Stranger: massamachusetts
You: holy crap that looks like it was spelled wrong.
Stranger: it is
You: grab my pocket, bitch.
Stranger: what's in it?
You: they say that in prison, just sounds cool.
You: like I own you AND I get to say bitch.
Stranger: oooh, pocket probably mean rectum
You: probably.
Stranger: it's like a flesh pocket
Stranger: normal people put cigarettes in their pockets
Stranger: hense... grab my pocket bitch
Stranger: i like it
You: so, would you put cigarettes in your rectum?
Stranger: if i was in prison probably
You: they say people do a lot of odd things in prison.
Stranger: very true
Stranger: alright mr/ms stranger
Stranger: i have to go home because I have a hockey game soon
You: a Mass hockey game?
You: I'm a boy, seems pretty important question of yours.
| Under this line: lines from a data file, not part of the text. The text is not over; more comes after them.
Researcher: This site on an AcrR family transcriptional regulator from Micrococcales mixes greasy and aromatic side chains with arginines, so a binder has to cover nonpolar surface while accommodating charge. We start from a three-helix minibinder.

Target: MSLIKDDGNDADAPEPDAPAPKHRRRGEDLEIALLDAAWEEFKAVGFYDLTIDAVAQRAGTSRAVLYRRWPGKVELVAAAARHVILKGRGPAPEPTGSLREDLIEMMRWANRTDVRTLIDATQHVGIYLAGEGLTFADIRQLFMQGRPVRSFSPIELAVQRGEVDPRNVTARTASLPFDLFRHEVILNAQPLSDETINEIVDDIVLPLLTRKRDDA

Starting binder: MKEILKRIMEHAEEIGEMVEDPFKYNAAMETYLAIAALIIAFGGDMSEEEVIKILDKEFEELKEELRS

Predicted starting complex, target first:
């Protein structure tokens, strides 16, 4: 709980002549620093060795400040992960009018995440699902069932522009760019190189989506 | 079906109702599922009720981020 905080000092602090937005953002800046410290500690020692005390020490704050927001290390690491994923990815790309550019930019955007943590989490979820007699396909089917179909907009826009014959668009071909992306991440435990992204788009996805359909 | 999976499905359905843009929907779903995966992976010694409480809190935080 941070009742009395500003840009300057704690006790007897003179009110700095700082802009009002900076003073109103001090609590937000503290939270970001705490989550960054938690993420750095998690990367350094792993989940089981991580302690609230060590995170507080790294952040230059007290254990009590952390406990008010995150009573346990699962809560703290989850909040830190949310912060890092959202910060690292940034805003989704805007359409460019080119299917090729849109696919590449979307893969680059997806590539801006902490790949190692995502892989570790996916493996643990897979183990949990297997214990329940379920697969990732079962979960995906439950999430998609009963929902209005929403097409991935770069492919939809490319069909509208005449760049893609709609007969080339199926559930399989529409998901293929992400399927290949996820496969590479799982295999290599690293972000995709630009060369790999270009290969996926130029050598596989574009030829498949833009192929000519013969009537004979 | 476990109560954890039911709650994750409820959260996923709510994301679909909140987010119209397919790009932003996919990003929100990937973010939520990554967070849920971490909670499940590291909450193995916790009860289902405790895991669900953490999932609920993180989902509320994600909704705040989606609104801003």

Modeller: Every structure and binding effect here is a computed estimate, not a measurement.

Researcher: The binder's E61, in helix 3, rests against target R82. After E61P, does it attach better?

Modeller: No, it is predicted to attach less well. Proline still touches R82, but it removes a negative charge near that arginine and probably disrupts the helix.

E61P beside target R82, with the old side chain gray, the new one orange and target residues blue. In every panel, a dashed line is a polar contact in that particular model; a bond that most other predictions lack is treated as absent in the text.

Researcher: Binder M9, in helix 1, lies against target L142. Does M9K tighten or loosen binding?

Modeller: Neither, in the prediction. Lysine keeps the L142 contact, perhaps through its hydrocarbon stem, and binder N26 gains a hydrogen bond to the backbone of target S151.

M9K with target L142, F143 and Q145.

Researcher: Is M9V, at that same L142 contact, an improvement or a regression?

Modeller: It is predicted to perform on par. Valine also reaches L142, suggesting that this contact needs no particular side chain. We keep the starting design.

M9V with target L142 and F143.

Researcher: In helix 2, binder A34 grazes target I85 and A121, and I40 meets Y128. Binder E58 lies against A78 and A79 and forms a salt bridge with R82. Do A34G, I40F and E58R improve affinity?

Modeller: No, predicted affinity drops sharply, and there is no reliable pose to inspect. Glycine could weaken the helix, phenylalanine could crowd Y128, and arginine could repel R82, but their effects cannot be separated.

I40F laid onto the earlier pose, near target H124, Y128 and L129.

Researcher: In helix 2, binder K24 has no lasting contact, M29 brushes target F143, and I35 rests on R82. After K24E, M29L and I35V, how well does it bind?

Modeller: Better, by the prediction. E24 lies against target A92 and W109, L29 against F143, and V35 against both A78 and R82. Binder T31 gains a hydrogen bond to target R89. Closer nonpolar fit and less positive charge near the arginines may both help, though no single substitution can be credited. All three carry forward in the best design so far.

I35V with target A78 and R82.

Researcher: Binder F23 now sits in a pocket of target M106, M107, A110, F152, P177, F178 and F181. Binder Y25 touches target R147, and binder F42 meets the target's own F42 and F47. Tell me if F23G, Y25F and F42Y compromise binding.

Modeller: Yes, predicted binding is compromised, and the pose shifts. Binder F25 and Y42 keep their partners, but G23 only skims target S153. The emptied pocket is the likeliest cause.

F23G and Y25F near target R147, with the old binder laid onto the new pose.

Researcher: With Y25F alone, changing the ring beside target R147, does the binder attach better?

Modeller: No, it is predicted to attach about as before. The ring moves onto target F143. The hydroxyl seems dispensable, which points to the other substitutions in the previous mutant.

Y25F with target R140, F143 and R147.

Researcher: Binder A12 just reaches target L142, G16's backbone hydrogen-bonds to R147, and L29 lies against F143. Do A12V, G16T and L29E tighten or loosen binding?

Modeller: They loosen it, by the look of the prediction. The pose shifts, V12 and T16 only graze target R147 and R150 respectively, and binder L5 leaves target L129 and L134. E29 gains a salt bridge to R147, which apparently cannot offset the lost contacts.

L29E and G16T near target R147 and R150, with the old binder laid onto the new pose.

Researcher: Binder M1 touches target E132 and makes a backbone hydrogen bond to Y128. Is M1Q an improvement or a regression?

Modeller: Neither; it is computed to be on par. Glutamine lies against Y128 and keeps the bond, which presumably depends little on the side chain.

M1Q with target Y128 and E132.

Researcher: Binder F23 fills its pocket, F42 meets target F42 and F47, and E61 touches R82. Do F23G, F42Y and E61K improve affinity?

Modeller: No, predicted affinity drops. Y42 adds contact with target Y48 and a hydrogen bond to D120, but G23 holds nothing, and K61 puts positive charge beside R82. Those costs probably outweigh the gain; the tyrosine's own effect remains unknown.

Stranger: it's on a "dek" surface, just a small town league
You: have you knocked anyone's teeth out?
Stranger: i asked it once, how does that qualify it as more important than any of the other questions
Stranger: once or twice
Stranger: but they returned the favor
Stranger: peace out cubscout.
You: well twice, so it is the most important question you asked.
Your conversational partner has disconnected.